The dispute over the ownership rights to Indiana’s work and related charges of copyright infringement, as well as elder abuse and neglect, were key elements in Morgan’s lawsuit against Indiana and his estate, as well as Thomas and others who associated with him. The estate has since counter-sued Morgan, arguing that its rights to Indiana’s art expired with his death. Both lawsuits are pending. Attempts to settle the dispute as recently as November have failed.

Nikas also is implicating Brannan, because he says Brannan knew about the missing emails and withheld information about them from Morgan and others involved in the legal matter for more than four months, “despite having been actively engaged in discovery during that time and having responded to applicable discovery requests” by Morgan and others.

Attorneys for Brannan declined to comment on the record, and said they would answer Nikas’ claims by responding to the judge on Monday. Attorneys representing Thomas did not return messages.

In a statement Thursday afternoon, Brannan called Nikas’ letter “a distraction, and a desperate effort to avoid the estate’s serious claims that Morgan has shortchanged Robert Indiana and his estate out of tens of millions of dollars in money and property.  The letter is like a Hail Mary pass with no receivers in the end zone. When the estate responds with its own letter to the court next week, it will make clear that Morgan’s arguments have no merit.”

The email issue is unrelated to other developments in the case this week in which the Maine Attorney General’s Office asked the Knox County Probate Court to order that additional details be given on the nearly $4 million in legal fees billed to Indiana’s estate. Assistant Attorneys General Linda Conti and Christina Moylan filed a petition for a review of compensation on Monday, and a pre-trial hearing on that motion is scheduled for Feb. 4 at the courtroom in Rockland.

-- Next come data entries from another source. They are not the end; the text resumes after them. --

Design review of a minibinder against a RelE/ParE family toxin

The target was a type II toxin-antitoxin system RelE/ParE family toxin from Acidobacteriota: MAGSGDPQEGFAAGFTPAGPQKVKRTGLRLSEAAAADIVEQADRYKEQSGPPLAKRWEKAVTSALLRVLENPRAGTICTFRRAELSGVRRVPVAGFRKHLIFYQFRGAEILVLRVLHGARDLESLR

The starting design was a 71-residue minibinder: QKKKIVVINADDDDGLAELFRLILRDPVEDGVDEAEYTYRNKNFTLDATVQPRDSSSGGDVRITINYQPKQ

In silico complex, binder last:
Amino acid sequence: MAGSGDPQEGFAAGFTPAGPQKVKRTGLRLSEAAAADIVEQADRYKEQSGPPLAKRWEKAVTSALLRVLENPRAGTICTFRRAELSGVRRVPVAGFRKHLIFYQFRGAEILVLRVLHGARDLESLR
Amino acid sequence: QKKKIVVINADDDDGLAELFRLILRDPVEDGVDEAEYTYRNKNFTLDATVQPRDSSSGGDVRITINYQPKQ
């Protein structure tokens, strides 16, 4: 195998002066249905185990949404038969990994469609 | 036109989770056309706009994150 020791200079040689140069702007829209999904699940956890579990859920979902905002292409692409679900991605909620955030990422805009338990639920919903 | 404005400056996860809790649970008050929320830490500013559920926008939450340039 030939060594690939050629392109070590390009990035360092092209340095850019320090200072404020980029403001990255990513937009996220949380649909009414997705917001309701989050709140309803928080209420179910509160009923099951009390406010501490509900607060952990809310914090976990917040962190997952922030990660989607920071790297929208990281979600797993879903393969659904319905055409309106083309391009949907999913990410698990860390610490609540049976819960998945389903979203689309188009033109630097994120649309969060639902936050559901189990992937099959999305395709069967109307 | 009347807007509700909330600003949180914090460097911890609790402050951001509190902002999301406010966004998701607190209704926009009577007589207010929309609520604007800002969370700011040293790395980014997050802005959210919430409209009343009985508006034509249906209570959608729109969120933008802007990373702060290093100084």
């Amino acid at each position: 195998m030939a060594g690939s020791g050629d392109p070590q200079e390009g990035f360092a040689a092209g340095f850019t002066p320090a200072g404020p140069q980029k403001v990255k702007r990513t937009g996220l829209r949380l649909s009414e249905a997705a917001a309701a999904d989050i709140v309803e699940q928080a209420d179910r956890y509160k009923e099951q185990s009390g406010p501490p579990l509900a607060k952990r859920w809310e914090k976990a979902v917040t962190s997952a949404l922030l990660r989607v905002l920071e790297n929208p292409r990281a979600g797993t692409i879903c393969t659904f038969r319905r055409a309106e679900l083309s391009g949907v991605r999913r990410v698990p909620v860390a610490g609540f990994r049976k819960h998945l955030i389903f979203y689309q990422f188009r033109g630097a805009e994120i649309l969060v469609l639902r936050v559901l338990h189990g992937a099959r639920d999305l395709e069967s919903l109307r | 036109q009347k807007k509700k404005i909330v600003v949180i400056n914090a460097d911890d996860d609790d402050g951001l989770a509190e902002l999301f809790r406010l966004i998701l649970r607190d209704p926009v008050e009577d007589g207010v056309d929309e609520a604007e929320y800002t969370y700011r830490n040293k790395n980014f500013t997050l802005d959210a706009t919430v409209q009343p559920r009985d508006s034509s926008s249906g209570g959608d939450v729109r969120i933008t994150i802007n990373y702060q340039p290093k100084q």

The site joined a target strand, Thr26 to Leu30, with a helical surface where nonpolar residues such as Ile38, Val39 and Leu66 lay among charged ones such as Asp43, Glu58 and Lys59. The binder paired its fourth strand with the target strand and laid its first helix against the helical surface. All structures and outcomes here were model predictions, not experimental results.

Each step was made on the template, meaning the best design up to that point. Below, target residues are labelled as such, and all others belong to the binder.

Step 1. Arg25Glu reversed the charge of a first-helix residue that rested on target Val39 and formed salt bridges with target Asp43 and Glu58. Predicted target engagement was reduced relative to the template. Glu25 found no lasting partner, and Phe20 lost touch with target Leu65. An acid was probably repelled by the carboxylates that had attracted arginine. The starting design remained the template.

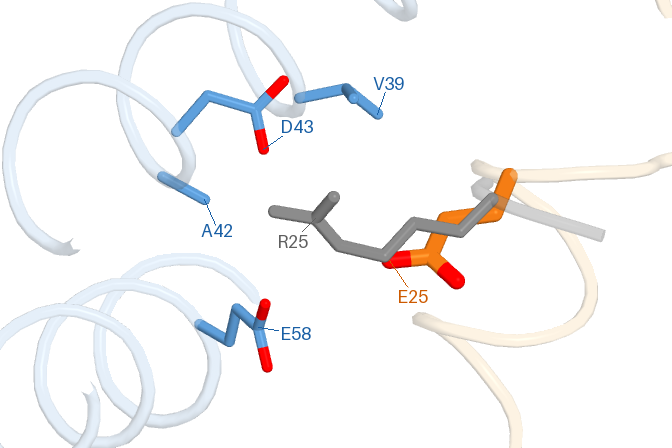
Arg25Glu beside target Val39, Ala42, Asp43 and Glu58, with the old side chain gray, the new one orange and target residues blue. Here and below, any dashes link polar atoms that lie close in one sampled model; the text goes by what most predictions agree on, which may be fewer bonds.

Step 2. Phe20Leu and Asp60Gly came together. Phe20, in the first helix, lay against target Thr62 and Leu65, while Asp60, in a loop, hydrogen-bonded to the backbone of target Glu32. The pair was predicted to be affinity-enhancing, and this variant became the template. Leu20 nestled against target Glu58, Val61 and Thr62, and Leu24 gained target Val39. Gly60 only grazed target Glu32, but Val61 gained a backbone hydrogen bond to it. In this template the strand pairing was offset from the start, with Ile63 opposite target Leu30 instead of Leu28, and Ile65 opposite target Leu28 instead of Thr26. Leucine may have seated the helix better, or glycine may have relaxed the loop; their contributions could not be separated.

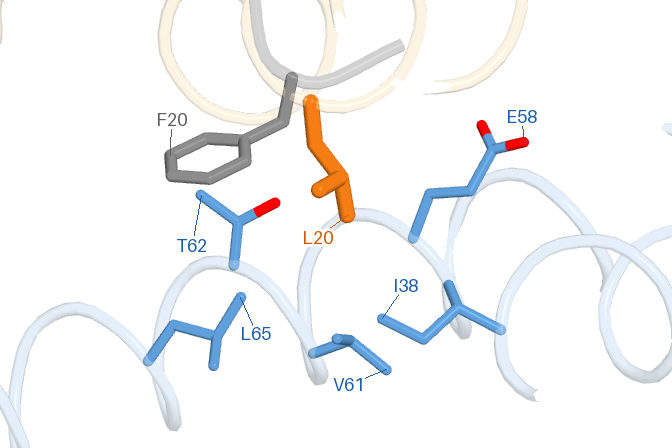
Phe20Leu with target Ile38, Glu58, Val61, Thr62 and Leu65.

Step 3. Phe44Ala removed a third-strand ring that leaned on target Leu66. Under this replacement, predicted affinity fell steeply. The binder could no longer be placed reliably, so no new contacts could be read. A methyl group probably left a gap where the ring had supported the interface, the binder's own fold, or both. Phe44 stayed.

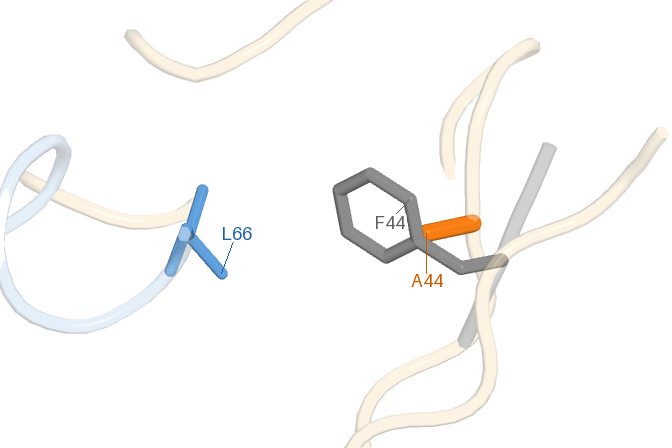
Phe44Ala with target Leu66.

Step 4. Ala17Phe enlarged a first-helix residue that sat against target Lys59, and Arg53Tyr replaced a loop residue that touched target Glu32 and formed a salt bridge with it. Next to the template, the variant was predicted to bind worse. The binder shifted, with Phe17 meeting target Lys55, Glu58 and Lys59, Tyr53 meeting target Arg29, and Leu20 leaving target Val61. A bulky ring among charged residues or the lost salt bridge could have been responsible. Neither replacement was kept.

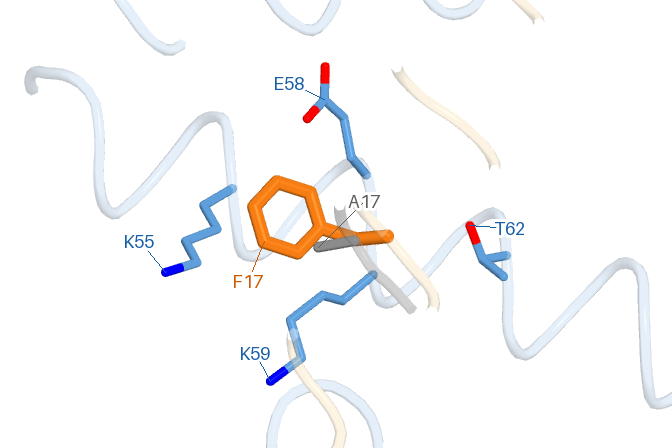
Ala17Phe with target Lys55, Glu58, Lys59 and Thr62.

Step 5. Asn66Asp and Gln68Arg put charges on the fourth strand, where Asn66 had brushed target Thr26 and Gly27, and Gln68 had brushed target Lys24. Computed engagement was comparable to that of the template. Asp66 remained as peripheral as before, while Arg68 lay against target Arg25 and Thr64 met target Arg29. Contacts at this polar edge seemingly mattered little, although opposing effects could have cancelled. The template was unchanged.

The missing emails have been the subject of legal wrangling for nearly a year. Nikas filed a motion seeking information about the emails last February, and in March the judge in the case, Barbara Moses, ordered forensic reviews of Indiana’s desktop computer and Thomas’ laptop. Nikas asked for a forensic review after learning about the missing emails during the legal discovery process.

Having power of attorney gave Thomas sole access to Indiana’s email account from May 2016 until August 2018, when he shared Indiana’s credentials with Brannan and the estate. “Upon logging into the email account on August 30, 2018, the estate discovered that virtually all of the emails in the account had been deleted and that the account had been accessed as recently as August 28, 2018,” Nikas wrote in his letter to the judge, adding that Brannan “deliberately withheld” information about the missing emails for four months.

The review, conducted by FTI Consulting, which was jointly hired by both sides in the suit, revealed that at least 37 emails between Thomas and Indiana were deleted from Thomas’ web-based email account, and that 341 emails had been deleted from Indiana’s AOL email account.

Nikas alleges that Thomas deleted the emails after he used his role as Indiana’s power of attorney to send Morgan a cease-and-desist order and after Morgan filed its initial lawsuit in the spring of 2018.

In his letter to the judge, Nikas wrote, “The destroyed emails might be the most important evidence in this case. They are contemporaneous written records of the knowledge, participation, and approval of the artist at the center of this dispute in the projects at the core of this dispute.”

In an interview, Nikas said the question before the judge is whether Morgan has been harmed by the deletion of emails in its effort to win the case it filed or defend itself from the counter suit. “The legal question is whether we have been prejudiced by the deletion,” he said.

If the judge proceeds with a trial, “The bottom line is we will have to prove our case and our defenses in other ways. We shouldn’t be put to that burden. That is why the law requires you to preserve documents and hold people responsible.”